DIRECTIONS FOR THIS TASK:
Among the lines of data below, reproduce only those from the one with "## Step 4: R19→V" through the one with "Q: What happens", exactly as they stand, both ends included.

· · · · · · ·

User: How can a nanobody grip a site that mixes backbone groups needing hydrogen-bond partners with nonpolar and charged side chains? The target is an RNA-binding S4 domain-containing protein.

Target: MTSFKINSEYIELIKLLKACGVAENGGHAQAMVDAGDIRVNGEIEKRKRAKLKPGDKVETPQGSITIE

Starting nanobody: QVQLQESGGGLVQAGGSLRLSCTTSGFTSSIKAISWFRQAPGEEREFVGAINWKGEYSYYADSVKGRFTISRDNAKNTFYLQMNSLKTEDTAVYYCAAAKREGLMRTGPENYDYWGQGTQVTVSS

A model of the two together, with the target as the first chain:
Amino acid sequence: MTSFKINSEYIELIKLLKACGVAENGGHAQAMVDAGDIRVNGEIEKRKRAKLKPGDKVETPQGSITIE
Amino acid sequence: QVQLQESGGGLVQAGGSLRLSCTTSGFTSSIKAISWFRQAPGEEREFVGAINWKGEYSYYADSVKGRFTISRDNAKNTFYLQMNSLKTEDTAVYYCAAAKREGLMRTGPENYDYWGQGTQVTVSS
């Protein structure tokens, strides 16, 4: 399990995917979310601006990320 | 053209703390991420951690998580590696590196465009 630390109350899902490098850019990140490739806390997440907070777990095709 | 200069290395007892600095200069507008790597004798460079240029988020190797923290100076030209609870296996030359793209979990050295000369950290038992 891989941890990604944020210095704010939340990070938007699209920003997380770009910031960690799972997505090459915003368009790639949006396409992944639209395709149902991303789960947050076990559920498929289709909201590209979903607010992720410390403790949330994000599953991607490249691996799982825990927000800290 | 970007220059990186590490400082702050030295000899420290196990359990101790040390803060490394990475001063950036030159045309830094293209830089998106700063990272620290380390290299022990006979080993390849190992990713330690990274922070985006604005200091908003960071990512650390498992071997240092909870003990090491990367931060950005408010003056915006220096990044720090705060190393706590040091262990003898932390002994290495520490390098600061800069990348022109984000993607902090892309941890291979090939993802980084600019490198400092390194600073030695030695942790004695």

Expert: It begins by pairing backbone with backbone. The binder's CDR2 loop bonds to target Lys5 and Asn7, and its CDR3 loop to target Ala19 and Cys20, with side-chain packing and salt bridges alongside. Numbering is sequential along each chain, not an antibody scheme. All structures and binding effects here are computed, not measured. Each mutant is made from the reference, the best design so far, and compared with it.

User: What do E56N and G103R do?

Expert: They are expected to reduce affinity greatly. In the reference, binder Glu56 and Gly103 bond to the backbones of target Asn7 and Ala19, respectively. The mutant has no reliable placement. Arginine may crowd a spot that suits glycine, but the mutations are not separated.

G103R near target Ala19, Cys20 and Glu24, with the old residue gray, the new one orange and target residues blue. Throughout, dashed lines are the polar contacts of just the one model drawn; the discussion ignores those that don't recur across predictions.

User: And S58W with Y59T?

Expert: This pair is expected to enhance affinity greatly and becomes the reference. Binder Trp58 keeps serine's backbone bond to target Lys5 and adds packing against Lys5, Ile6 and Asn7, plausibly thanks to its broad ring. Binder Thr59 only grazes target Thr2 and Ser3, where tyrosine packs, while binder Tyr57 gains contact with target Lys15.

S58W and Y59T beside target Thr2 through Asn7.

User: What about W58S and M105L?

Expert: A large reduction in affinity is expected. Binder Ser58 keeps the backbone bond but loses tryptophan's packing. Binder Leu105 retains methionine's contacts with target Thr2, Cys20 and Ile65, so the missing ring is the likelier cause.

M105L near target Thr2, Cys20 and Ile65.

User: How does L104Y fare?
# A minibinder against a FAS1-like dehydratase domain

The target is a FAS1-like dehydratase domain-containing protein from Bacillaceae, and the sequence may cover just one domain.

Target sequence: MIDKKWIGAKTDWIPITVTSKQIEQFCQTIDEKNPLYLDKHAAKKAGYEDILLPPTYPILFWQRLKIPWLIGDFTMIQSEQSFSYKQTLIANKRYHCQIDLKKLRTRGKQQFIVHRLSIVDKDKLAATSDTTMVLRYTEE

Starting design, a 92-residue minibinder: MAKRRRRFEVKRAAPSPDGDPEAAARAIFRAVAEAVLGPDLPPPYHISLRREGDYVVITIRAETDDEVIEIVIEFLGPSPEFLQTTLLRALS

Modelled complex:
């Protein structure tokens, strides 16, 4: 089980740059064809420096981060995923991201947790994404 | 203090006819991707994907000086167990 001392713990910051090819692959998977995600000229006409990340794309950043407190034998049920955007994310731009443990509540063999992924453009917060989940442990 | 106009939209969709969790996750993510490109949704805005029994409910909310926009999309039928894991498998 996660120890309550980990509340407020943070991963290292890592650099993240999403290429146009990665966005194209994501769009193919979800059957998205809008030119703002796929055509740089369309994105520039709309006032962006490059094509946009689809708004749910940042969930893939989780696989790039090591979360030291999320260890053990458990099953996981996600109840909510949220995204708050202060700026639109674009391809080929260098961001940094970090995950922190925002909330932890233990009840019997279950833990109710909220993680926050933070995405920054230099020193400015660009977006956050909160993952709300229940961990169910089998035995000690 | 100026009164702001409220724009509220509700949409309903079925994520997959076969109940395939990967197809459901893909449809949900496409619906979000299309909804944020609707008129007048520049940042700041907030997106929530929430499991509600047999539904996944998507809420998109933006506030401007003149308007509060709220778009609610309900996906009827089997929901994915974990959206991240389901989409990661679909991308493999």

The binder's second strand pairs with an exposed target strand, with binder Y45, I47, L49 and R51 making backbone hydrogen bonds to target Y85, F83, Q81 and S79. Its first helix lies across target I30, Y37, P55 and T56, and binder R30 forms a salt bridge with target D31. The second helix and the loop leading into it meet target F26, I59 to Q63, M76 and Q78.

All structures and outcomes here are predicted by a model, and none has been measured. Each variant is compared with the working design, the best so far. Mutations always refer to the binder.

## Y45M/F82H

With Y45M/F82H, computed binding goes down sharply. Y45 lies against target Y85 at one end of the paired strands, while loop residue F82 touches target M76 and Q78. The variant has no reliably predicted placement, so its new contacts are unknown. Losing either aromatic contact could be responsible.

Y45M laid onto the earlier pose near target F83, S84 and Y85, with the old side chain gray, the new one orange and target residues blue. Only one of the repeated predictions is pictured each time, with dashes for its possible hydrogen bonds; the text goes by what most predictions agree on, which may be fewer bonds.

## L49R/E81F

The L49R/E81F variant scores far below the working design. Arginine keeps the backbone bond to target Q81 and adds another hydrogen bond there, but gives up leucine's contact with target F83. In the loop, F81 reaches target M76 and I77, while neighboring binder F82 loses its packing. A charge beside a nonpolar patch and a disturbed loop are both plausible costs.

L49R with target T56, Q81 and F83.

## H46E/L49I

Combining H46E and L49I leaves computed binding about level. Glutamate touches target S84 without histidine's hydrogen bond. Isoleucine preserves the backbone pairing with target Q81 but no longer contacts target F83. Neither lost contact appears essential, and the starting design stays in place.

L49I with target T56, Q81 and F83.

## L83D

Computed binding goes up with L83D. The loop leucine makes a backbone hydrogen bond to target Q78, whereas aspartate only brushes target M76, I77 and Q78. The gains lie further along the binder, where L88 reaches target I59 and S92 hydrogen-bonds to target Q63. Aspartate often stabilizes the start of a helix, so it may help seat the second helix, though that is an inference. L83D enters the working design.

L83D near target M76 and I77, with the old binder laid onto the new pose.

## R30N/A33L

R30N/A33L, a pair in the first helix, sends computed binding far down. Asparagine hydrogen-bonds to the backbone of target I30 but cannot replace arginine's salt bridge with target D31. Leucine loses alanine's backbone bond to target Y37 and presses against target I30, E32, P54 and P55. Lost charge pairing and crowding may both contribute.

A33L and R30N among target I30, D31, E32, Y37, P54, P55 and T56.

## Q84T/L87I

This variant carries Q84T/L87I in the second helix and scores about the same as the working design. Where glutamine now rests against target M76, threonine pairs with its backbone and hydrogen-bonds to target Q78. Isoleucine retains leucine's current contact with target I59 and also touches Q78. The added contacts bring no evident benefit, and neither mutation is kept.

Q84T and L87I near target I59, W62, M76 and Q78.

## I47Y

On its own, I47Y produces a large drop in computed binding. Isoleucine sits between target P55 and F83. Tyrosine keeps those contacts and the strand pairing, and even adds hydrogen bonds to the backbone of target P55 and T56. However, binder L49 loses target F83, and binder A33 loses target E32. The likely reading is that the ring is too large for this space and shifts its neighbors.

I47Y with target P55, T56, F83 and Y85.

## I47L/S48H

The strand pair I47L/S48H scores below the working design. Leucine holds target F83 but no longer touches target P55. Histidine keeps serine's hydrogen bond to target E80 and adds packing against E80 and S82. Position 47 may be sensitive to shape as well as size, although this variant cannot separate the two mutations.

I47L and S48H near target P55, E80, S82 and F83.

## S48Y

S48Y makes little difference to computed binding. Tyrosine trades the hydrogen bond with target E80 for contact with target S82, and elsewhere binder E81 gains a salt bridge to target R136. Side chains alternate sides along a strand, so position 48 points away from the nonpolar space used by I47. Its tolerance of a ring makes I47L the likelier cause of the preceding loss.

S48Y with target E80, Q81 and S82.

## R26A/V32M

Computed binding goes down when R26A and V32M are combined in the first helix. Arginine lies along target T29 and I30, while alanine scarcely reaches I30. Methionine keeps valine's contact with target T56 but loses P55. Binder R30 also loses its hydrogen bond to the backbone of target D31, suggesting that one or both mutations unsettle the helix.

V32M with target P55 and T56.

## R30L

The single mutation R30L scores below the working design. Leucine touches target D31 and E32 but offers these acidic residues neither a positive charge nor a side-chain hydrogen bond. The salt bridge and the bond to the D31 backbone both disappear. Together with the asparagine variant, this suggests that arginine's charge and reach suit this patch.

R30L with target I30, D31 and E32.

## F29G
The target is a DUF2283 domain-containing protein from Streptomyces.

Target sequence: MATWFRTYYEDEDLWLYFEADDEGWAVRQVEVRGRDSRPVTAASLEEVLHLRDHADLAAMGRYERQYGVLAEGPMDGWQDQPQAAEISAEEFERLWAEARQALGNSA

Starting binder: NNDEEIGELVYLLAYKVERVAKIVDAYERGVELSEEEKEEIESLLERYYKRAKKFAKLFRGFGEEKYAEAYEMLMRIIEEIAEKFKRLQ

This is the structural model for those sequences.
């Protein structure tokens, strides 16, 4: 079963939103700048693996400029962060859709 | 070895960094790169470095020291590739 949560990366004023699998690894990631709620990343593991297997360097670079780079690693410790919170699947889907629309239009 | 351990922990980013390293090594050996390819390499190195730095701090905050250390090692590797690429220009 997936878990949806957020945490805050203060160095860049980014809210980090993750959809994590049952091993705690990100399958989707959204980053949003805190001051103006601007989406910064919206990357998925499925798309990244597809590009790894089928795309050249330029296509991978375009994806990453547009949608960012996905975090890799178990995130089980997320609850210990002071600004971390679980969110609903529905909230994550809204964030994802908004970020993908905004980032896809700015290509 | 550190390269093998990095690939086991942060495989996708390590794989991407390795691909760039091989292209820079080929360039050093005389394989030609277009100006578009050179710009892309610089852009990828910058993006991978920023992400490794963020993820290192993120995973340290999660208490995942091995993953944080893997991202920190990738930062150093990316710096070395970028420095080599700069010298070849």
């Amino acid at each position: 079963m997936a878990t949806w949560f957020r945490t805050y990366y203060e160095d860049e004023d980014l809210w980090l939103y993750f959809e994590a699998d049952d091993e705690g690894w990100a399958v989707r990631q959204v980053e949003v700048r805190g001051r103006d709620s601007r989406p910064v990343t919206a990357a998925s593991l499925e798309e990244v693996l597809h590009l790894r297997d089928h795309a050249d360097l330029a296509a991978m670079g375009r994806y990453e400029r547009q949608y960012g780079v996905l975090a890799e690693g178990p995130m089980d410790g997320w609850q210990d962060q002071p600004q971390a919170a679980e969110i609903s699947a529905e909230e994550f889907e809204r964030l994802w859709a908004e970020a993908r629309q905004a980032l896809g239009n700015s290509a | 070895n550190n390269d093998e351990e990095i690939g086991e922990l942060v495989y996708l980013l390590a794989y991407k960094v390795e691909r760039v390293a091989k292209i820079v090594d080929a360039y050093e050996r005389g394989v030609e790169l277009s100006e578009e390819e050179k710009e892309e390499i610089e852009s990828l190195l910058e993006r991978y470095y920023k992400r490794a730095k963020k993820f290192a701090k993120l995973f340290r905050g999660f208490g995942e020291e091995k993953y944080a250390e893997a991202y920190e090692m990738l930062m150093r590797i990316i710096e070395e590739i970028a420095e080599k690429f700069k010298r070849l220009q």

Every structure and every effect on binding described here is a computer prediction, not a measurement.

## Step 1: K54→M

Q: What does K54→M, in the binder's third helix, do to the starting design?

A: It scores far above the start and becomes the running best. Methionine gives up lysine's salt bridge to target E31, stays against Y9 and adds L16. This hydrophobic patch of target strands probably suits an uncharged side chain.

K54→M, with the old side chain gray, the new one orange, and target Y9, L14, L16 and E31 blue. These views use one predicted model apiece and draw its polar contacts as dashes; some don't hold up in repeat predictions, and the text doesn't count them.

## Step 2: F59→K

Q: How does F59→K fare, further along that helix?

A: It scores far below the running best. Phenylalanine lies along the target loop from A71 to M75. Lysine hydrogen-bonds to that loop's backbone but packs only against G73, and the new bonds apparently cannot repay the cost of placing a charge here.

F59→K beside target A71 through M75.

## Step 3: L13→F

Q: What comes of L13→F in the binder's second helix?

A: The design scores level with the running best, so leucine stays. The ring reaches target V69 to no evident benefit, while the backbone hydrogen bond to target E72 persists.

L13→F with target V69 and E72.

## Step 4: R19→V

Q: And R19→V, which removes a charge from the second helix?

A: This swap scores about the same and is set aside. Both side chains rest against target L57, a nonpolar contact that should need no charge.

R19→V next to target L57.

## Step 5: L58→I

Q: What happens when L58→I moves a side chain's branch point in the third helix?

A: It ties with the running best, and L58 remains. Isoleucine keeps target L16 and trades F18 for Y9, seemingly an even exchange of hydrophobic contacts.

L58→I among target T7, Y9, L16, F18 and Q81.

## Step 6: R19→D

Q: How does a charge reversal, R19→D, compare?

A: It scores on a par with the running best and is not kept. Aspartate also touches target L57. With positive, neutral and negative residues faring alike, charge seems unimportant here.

· · · · · · ·

ANSWER TO THE PROBLEM:
## Step 4: R19→V

Q: And R19→V, which removes a charge from the second helix?

A: This swap scores about the same and is set aside. Both side chains rest against target L57, a nonpolar contact that should need no charge.

R19→V next to target L57.

## Step 5: L58→I

Q: What happens when L58→I moves a side chain's branch point in the third helix?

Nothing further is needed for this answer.